ACTION ITEM
What is asked for is the whole listing, given again word for word.

MATERIALS PROVIDED
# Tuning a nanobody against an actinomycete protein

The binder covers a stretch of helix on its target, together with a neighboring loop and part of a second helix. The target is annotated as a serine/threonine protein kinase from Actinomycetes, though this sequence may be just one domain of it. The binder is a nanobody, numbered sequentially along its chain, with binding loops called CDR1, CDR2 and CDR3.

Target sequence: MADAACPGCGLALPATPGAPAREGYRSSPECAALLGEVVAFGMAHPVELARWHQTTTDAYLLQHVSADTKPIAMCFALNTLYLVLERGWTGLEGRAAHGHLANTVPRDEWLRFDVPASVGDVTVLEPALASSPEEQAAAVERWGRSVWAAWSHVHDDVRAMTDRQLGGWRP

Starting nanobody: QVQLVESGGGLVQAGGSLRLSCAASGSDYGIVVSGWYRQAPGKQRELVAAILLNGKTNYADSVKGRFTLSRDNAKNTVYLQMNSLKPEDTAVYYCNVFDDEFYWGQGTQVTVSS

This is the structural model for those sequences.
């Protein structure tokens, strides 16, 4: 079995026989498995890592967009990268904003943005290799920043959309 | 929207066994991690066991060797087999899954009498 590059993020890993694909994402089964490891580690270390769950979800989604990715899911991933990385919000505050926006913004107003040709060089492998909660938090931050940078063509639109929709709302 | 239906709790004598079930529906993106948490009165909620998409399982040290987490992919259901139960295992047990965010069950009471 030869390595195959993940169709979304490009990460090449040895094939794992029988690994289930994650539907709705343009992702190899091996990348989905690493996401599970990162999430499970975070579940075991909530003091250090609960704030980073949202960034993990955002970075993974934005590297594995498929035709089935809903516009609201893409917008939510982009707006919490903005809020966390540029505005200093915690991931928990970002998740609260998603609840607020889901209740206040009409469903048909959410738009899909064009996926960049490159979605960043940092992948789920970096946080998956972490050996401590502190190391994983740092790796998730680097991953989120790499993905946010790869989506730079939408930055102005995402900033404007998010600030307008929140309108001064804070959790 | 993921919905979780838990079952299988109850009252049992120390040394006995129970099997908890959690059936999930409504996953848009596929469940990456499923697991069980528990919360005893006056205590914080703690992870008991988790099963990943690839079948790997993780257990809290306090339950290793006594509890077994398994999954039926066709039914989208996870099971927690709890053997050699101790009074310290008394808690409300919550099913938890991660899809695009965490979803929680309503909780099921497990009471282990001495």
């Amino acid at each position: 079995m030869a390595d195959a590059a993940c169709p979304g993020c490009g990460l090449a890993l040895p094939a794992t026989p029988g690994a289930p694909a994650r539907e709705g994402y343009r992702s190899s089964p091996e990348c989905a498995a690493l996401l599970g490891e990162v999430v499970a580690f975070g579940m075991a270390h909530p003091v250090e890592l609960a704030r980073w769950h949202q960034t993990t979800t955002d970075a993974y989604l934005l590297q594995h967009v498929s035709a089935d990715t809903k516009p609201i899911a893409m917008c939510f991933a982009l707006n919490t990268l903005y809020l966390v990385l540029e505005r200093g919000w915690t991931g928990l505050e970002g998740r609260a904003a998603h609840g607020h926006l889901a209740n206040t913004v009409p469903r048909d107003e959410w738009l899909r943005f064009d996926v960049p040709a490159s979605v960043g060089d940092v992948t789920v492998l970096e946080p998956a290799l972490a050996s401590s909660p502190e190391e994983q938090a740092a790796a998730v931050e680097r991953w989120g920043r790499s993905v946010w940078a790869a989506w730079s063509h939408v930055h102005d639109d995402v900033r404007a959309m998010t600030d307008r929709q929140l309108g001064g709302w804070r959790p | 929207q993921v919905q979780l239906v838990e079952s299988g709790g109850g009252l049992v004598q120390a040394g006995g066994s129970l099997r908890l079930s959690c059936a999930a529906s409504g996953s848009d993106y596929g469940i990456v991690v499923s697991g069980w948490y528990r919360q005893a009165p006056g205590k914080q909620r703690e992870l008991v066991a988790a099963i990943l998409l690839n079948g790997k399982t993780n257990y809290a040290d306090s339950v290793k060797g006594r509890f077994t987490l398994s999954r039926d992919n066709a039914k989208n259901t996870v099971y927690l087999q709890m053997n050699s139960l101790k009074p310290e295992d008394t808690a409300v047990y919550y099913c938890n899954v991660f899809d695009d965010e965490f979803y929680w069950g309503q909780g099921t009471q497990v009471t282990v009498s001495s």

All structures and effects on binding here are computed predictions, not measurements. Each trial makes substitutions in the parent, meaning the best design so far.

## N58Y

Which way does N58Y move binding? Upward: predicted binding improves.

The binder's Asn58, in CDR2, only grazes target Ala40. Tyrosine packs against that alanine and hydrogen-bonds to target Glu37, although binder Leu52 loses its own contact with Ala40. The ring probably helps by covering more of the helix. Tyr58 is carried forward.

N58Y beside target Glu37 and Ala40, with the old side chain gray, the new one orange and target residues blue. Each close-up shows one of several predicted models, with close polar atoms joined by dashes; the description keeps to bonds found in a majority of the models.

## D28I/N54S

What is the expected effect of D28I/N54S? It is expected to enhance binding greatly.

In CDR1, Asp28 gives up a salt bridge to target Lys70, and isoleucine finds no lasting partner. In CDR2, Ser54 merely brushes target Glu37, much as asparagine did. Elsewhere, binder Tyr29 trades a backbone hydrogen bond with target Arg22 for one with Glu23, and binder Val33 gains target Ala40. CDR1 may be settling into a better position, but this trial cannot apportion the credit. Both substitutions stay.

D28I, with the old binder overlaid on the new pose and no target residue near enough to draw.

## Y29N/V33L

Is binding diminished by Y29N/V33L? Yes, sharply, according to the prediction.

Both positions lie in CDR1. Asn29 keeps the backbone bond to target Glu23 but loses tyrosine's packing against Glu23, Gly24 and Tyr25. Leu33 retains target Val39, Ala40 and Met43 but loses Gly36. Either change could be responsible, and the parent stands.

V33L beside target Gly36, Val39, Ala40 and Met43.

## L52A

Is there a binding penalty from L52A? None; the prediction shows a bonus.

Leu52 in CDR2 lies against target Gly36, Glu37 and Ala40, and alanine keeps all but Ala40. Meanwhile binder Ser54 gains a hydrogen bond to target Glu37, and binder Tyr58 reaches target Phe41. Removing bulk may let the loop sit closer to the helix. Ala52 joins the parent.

WRITTEN SOLUTION
# Tuning a nanobody against an actinomycete protein

The binder covers a stretch of helix on its target, together with a neighboring loop and part of a second helix. The target is annotated as a serine/threonine protein kinase from Actinomycetes, though this sequence may be just one domain of it. The binder is a nanobody, numbered sequentially along its chain, with binding loops called CDR1, CDR2 and CDR3.

Target sequence: MADAACPGCGLALPATPGAPAREGYRSSPECAALLGEVVAFGMAHPVELARWHQTTTDAYLLQHVSADTKPIAMCFALNTLYLVLERGWTGLEGRAAHGHLANTVPRDEWLRFDVPASVGDVTVLEPALASSPEEQAAAVERWGRSVWAAWSHVHDDVRAMTDRQLGGWRP

Starting nanobody: QVQLVESGGGLVQAGGSLRLSCAASGSDYGIVVSGWYRQAPGKQRELVAAILLNGKTNYADSVKGRFTLSRDNAKNTVYLQMNSLKPEDTAVYYCNVFDDEFYWGQGTQVTVSS

This is the structural model for those sequences.
């Protein structure tokens, strides 16, 4: 079995026989498995890592967009990268904003943005290799920043959309 | 929207066994991690066991060797087999899954009498 590059993020890993694909994402089964490891580690270390769950979800989604990715899911991933990385919000505050926006913004107003040709060089492998909660938090931050940078063509639109929709709302 | 239906709790004598079930529906993106948490009165909620998409399982040290987490992919259901139960295992047990965010069950009471 030869390595195959993940169709979304490009990460090449040895094939794992029988690994289930994650539907709705343009992702190899091996990348989905690493996401599970990162999430499970975070579940075991909530003091250090609960704030980073949202960034993990955002970075993974934005590297594995498929035709089935809903516009609201893409917008939510982009707006919490903005809020966390540029505005200093915690991931928990970002998740609260998603609840607020889901209740206040009409469903048909959410738009899909064009996926960049490159979605960043940092992948789920970096946080998956972490050996401590502190190391994983740092790796998730680097991953989120790499993905946010790869989506730079939408930055102005995402900033404007998010600030307008929140309108001064804070959790 | 993921919905979780838990079952299988109850009252049992120390040394006995129970099997908890959690059936999930409504996953848009596929469940990456499923697991069980528990919360005893006056205590914080703690992870008991988790099963990943690839079948790997993780257990809290306090339950290793006594509890077994398994999954039926066709039914989208996870099971927690709890053997050699101790009074310290008394808690409300919550099913938890991660899809695009965490979803929680309503909780099921497990009471282990001495």
């Amino acid at each position: 079995m030869a390595d195959a590059a993940c169709p979304g993020c490009g990460l090449a890993l040895p094939a794992t026989p029988g690994a289930p694909a994650r539907e709705g994402y343009r992702s190899s089964p091996e990348c989905a498995a690493l996401l599970g490891e990162v999430v499970a580690f975070g579940m075991a270390h909530p003091v250090e890592l609960a704030r980073w769950h949202q960034t993990t979800t955002d970075a993974y989604l934005l590297q594995h967009v498929s035709a089935d990715t809903k516009p609201i899911a893409m917008c939510f991933a982009l707006n919490t990268l903005y809020l966390v990385l540029e505005r200093g919000w915690t991931g928990l505050e970002g998740r609260a904003a998603h609840g607020h926006l889901a209740n206040t913004v009409p469903r048909d107003e959410w738009l899909r943005f064009d996926v960049p040709a490159s979605v960043g060089d940092v992948t789920v492998l970096e946080p998956a290799l972490a050996s401590s909660p502190e190391e994983q938090a740092a790796a998730v931050e680097r991953w989120g920043r790499s993905v946010w940078a790869a989506w730079s063509h939408v930055h102005d639109d995402v900033r404007a959309m998010t600030d307008r929709q929140l309108g001064g709302w804070r959790p | 929207q993921v919905q979780l239906v838990e079952s299988g709790g109850g009252l049992v004598q120390a040394g006995g066994s129970l099997r908890l079930s959690c059936a999930a529906s409504g996953s848009d993106y596929g469940i990456v991690v499923s697991g069980w948490y528990r919360q005893a009165p006056g205590k914080q909620r703690e992870l008991v066991a988790a099963i990943l998409l690839n079948g790997k399982t993780n257990y809290a040290d306090s339950v290793k060797g006594r509890f077994t987490l398994s999954r039926d992919n066709a039914k989208n259901t996870v099971y927690l087999q709890m053997n050699s139960l101790k009074p310290e295992d008394t808690a409300v047990y919550y099913c938890n899954v991660f899809d695009d965010e965490f979803y929680w069950g309503q909780g099921t009471q497990v009471t282990v009498s001495s």

All structures and effects on binding here are computed predictions, not measurements. Each trial makes substitutions in the parent, meaning the best design so far.

## N58Y

Which way does N58Y move binding? Upward: predicted binding improves.

The binder's Asn58, in CDR2, only grazes target Ala40. Tyrosine packs against that alanine and hydrogen-bonds to target Glu37, although binder Leu52 loses its own contact with Ala40. The ring probably helps by covering more of the helix. Tyr58 is carried forward.

N58Y beside target Glu37 and Ala40, with the old side chain gray, the new one orange and target residues blue. Each close-up shows one of several predicted models, with close polar atoms joined by dashes; the description keeps to bonds found in a majority of the models.

## D28I/N54S

What is the expected effect of D28I/N54S? It is expected to enhance binding greatly.

In CDR1, Asp28 gives up a salt bridge to target Lys70, and isoleucine finds no lasting partner. In CDR2, Ser54 merely brushes target Glu37, much as asparagine did. Elsewhere, binder Tyr29 trades a backbone hydrogen bond with target Arg22 for one with Glu23, and binder Val33 gains target Ala40. CDR1 may be settling into a better position, but this trial cannot apportion the credit. Both substitutions stay.

D28I, with the old binder overlaid on the new pose and no target residue near enough to draw.

## Y29N/V33L

Is binding diminished by Y29N/V33L? Yes, sharply, according to the prediction.

Both positions lie in CDR1. Asn29 keeps the backbone bond to target Glu23 but loses tyrosine's packing against Glu23, Gly24 and Tyr25. Leu33 retains target Val39, Ala40 and Met43 but loses Gly36. Either change could be responsible, and the parent stands.

V33L beside target Gly36, Val39, Ala40 and Met43.

## L52A

Is there a binding penalty from L52A? None; the prediction shows a bonus.

Leu52 in CDR2 lies against target Gly36, Glu37 and Ala40, and alanine keeps all but Ala40. Meanwhile binder Ser54 gains a hydrogen bond to target Glu37, and binder Tyr58 reaches target Phe41. Removing bulk may let the loop sit closer to the helix. Ala52 joins the parent.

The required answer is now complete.